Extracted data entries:
- - -

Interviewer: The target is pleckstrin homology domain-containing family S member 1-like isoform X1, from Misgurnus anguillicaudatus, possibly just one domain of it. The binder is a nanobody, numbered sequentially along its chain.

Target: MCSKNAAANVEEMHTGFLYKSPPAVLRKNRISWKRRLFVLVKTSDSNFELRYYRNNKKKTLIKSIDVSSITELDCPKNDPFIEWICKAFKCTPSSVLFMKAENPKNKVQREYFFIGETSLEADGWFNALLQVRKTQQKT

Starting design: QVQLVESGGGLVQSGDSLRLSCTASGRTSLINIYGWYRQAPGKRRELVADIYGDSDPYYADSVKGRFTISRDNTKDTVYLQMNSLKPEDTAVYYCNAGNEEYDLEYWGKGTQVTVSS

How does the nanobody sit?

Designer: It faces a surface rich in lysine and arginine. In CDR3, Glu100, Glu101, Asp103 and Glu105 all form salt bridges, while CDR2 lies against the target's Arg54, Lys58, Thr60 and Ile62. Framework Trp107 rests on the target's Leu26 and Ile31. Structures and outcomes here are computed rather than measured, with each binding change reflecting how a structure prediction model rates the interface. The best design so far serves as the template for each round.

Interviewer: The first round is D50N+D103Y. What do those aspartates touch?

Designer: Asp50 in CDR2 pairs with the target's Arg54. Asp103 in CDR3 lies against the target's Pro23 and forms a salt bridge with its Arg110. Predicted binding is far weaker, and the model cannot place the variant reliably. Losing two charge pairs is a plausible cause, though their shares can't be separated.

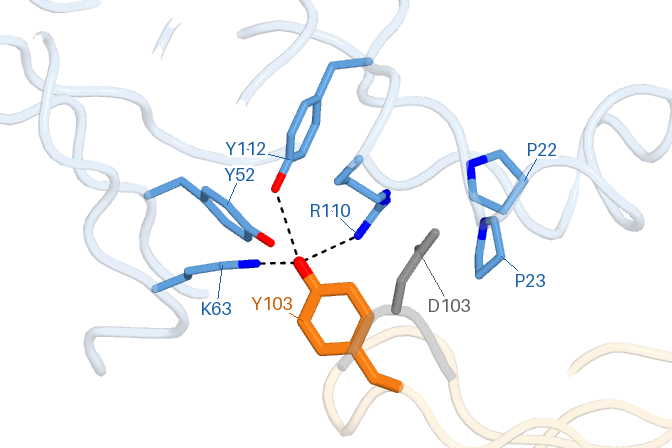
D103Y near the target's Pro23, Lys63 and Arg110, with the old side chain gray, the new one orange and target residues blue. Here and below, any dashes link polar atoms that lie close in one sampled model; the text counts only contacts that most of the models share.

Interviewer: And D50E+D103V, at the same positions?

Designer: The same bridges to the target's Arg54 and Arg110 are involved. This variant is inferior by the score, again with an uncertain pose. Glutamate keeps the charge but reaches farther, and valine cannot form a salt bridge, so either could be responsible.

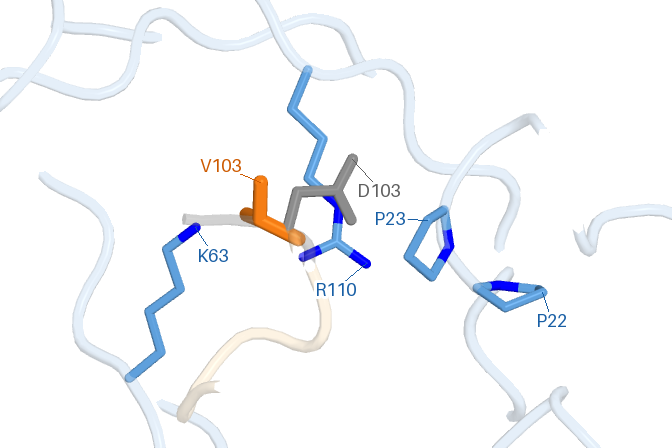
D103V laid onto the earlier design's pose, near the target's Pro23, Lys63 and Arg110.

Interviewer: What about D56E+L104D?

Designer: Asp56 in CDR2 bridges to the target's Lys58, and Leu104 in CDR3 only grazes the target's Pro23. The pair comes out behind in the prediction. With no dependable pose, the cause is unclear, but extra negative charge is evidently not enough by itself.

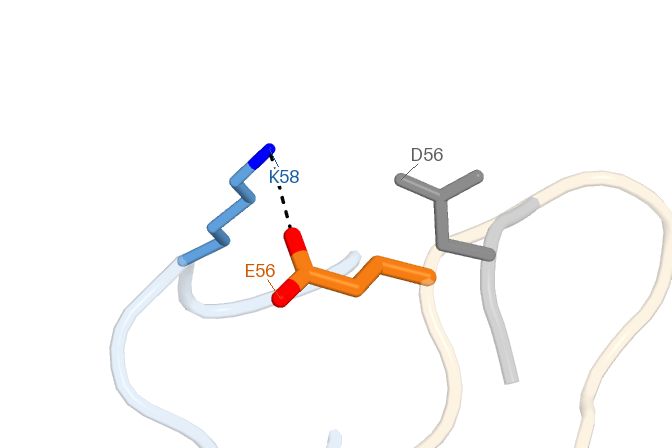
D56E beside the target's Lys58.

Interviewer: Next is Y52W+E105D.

- - -

• DIRECTIONS
Show me every line in the data above that includes "lies".

• SOLUTION TO THE EXERCISE
Designer: It faces a surface rich in lysine and arginine. In CDR3, Glu100, Glu101, Asp103 and Glu105 all form salt bridges, while CDR2 lies against the target's Arg54, Lys58, Thr60 and Ile62. Framework Trp107 rests on the target's Leu26 and Ile31. Structures and outcomes here are computed rather than measured, with each binding change reflecting how a structure prediction model rates the interface. The best design so far serves as the template for each round.
Designer: Asp50 in CDR2 pairs with the target's Arg54. Asp103 in CDR3 lies against the target's Pro23 and forms a salt bridge with its Arg110. Predicted binding is far weaker, and the model cannot place the variant reliably. Losing two charge pairs is a plausible cause, though their shares can't be separated.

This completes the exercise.